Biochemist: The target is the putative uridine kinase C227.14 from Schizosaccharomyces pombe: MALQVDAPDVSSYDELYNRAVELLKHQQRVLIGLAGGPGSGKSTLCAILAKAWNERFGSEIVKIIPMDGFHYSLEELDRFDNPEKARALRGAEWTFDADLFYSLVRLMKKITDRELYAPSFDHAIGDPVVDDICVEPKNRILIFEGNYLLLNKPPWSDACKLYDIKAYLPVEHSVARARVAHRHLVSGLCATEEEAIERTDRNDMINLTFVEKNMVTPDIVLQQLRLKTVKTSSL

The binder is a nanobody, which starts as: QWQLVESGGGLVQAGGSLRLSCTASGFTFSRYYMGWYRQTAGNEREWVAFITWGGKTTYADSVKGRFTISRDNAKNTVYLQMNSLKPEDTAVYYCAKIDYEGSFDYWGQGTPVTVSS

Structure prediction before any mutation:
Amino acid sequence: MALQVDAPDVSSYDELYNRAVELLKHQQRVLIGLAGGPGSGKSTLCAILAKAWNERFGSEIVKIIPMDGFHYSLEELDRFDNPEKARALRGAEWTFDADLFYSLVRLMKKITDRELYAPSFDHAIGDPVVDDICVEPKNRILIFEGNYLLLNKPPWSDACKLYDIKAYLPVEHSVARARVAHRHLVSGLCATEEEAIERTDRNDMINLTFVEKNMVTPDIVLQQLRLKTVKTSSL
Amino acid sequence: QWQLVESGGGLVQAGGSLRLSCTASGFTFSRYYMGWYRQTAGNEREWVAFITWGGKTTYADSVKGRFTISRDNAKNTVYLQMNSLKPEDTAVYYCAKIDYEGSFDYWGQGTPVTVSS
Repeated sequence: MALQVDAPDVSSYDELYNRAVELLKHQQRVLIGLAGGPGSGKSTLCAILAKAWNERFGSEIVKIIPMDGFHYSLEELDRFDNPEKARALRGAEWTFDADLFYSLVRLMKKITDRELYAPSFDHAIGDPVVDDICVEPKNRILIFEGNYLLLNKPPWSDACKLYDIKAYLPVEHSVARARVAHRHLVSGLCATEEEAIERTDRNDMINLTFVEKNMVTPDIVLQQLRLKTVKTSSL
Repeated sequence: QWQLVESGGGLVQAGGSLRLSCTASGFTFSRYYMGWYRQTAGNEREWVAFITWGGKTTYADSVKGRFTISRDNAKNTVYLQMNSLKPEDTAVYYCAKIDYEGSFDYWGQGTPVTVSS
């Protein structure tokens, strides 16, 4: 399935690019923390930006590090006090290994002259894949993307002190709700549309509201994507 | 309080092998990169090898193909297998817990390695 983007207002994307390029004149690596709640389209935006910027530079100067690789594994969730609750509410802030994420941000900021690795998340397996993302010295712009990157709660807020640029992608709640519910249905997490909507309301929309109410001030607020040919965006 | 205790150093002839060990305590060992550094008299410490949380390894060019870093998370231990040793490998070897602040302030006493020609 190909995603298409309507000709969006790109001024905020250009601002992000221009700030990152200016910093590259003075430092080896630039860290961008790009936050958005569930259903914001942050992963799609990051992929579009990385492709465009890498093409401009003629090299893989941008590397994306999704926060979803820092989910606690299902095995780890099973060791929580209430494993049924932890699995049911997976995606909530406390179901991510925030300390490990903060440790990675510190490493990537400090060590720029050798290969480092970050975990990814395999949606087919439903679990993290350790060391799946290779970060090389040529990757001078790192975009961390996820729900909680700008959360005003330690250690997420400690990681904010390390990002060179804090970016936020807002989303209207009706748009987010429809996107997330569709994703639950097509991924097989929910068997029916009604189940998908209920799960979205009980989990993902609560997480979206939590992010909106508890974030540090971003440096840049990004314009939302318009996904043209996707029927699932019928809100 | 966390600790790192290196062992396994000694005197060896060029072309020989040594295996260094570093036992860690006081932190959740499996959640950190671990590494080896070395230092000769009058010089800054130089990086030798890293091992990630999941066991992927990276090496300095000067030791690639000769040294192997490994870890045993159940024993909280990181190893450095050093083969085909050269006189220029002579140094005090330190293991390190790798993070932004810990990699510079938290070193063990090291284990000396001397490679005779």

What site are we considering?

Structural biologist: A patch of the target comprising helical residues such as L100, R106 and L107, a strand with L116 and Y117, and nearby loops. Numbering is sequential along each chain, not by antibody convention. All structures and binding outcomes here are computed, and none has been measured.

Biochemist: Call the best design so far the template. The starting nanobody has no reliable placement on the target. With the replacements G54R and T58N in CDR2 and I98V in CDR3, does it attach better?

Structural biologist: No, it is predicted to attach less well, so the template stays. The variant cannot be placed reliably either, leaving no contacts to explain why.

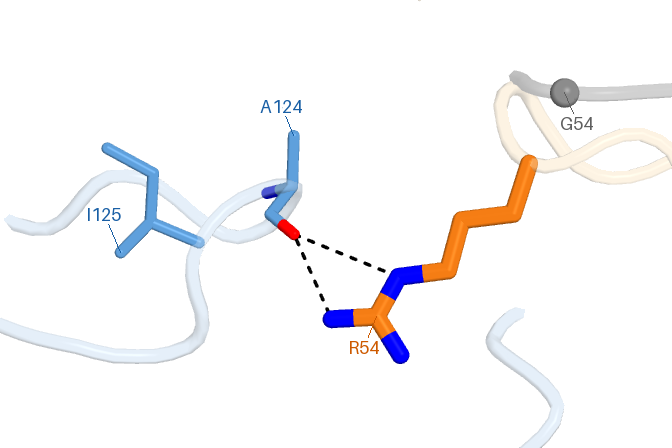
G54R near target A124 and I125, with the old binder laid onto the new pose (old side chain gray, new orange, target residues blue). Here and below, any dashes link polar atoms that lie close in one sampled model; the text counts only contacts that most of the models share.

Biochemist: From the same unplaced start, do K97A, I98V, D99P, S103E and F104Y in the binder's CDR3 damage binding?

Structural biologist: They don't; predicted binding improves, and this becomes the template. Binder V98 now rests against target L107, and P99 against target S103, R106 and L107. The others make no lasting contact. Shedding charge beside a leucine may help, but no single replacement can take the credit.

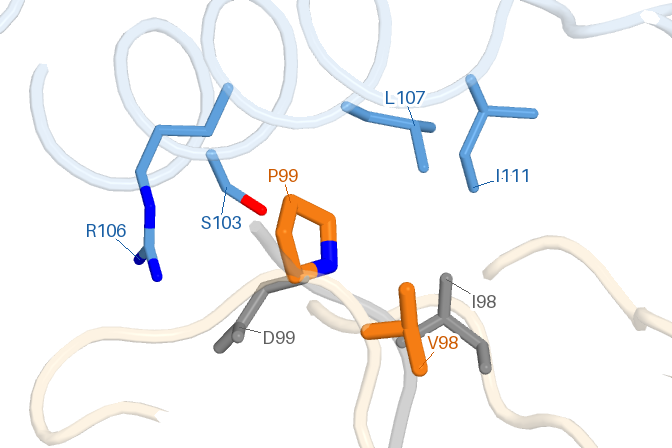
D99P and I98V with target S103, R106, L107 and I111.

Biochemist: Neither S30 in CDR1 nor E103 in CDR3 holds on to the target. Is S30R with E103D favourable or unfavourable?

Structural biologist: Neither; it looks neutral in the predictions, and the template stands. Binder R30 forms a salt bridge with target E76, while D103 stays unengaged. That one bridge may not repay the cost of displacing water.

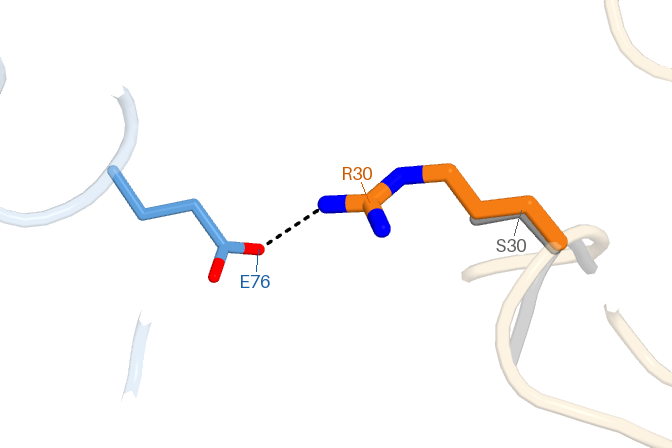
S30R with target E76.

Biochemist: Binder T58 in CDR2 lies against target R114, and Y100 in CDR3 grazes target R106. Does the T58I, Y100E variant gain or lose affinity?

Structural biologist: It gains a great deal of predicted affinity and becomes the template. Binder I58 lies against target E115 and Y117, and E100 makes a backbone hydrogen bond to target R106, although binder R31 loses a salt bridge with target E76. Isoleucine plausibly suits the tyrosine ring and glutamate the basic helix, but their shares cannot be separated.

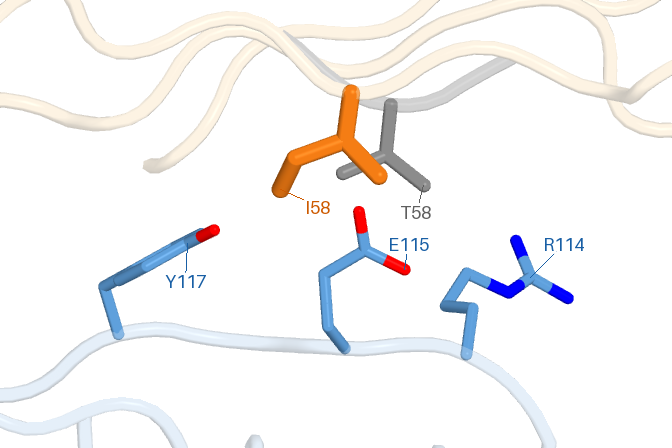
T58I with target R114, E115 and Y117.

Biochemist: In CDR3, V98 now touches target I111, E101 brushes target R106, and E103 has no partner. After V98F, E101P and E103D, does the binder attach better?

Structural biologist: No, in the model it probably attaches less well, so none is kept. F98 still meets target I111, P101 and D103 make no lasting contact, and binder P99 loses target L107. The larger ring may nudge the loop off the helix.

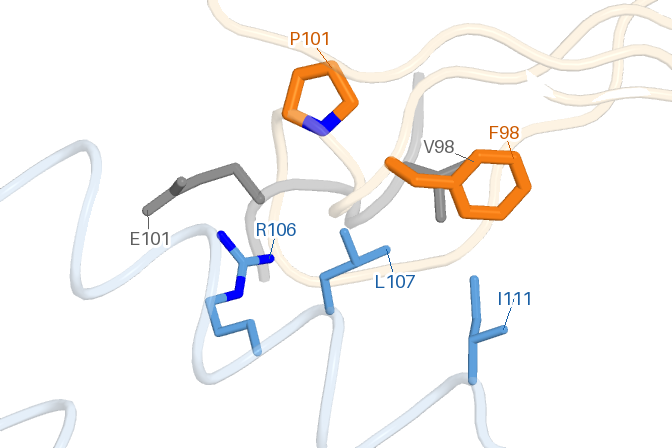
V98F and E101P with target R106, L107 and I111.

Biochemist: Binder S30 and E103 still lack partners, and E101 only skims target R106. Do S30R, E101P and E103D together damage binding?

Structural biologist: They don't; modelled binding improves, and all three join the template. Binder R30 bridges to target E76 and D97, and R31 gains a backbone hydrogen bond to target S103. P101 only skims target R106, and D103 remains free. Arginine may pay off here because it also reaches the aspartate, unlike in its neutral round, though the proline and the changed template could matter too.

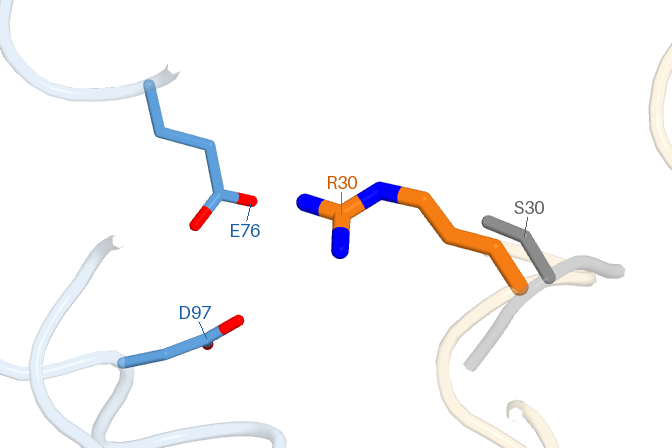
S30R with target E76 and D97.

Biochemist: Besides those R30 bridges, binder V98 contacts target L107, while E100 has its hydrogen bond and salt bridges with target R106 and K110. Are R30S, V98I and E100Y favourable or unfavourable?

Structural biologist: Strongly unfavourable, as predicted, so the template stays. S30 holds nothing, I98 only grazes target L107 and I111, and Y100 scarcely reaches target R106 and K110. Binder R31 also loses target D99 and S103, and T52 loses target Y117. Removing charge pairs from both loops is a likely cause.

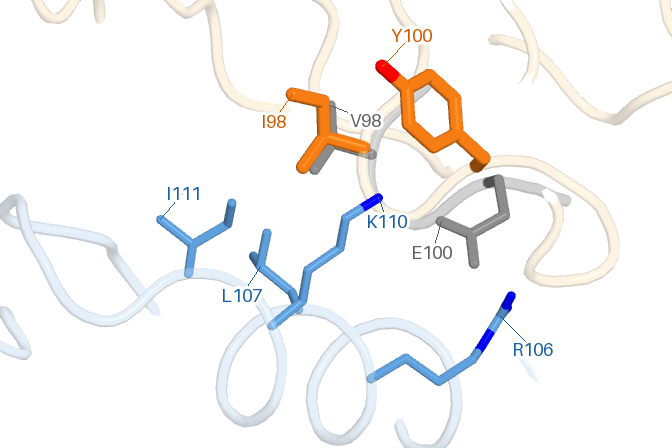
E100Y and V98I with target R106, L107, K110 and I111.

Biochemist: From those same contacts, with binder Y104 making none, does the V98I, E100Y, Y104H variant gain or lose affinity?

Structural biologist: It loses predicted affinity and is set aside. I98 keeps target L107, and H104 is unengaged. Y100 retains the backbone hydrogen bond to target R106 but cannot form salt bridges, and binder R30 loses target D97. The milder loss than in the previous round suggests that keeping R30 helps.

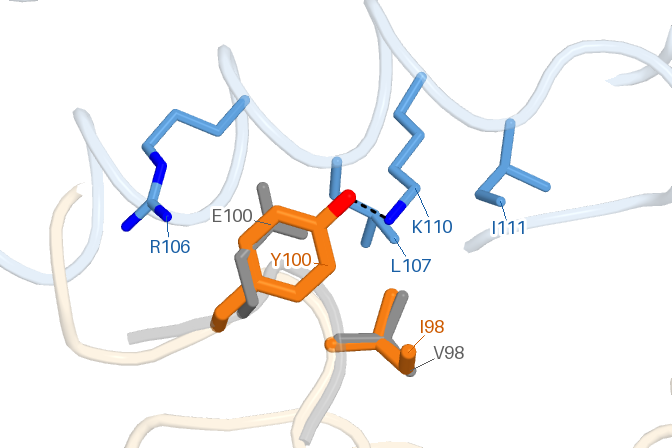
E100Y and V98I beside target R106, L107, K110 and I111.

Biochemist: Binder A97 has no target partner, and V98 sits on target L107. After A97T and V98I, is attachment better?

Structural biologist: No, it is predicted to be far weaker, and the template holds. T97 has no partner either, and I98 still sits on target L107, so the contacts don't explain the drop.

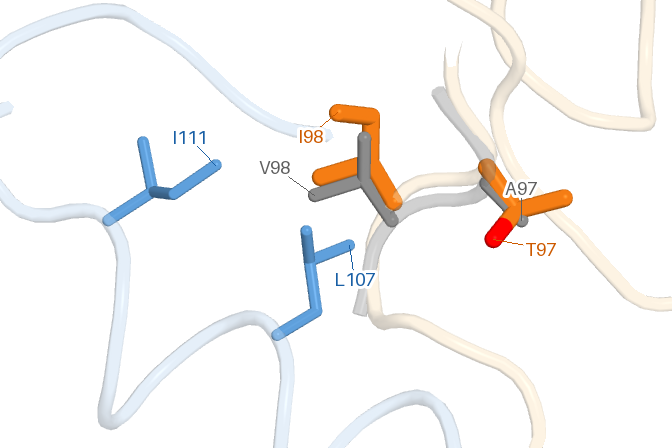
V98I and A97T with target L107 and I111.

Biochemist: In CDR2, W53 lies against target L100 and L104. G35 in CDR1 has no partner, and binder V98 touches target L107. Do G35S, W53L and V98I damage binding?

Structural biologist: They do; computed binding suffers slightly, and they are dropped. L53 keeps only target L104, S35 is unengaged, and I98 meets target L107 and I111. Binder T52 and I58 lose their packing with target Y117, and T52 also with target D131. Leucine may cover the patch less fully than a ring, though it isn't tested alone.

· · · · ·

* Exercise requirements:
Please reply with an exact copy of the lines above, starting at the first and ending at the line that holds "Structure prediction before".

* Written solution:
Biochemist: The target is the putative uridine kinase C227.14 from Schizosaccharomyces pombe: MALQVDAPDVSSYDELYNRAVELLKHQQRVLIGLAGGPGSGKSTLCAILAKAWNERFGSEIVKIIPMDGFHYSLEELDRFDNPEKARALRGAEWTFDADLFYSLVRLMKKITDRELYAPSFDHAIGDPVVDDICVEPKNRILIFEGNYLLLNKPPWSDACKLYDIKAYLPVEHSVARARVAHRHLVSGLCATEEEAIERTDRNDMINLTFVEKNMVTPDIVLQQLRLKTVKTSSL

The binder is a nanobody, which starts as: QWQLVESGGGLVQAGGSLRLSCTASGFTFSRYYMGWYRQTAGNEREWVAFITWGGKTTYADSVKGRFTISRDNAKNTVYLQMNSLKPEDTAVYYCAKIDYEGSFDYWGQGTPVTVSS

Structure prediction before any mutation:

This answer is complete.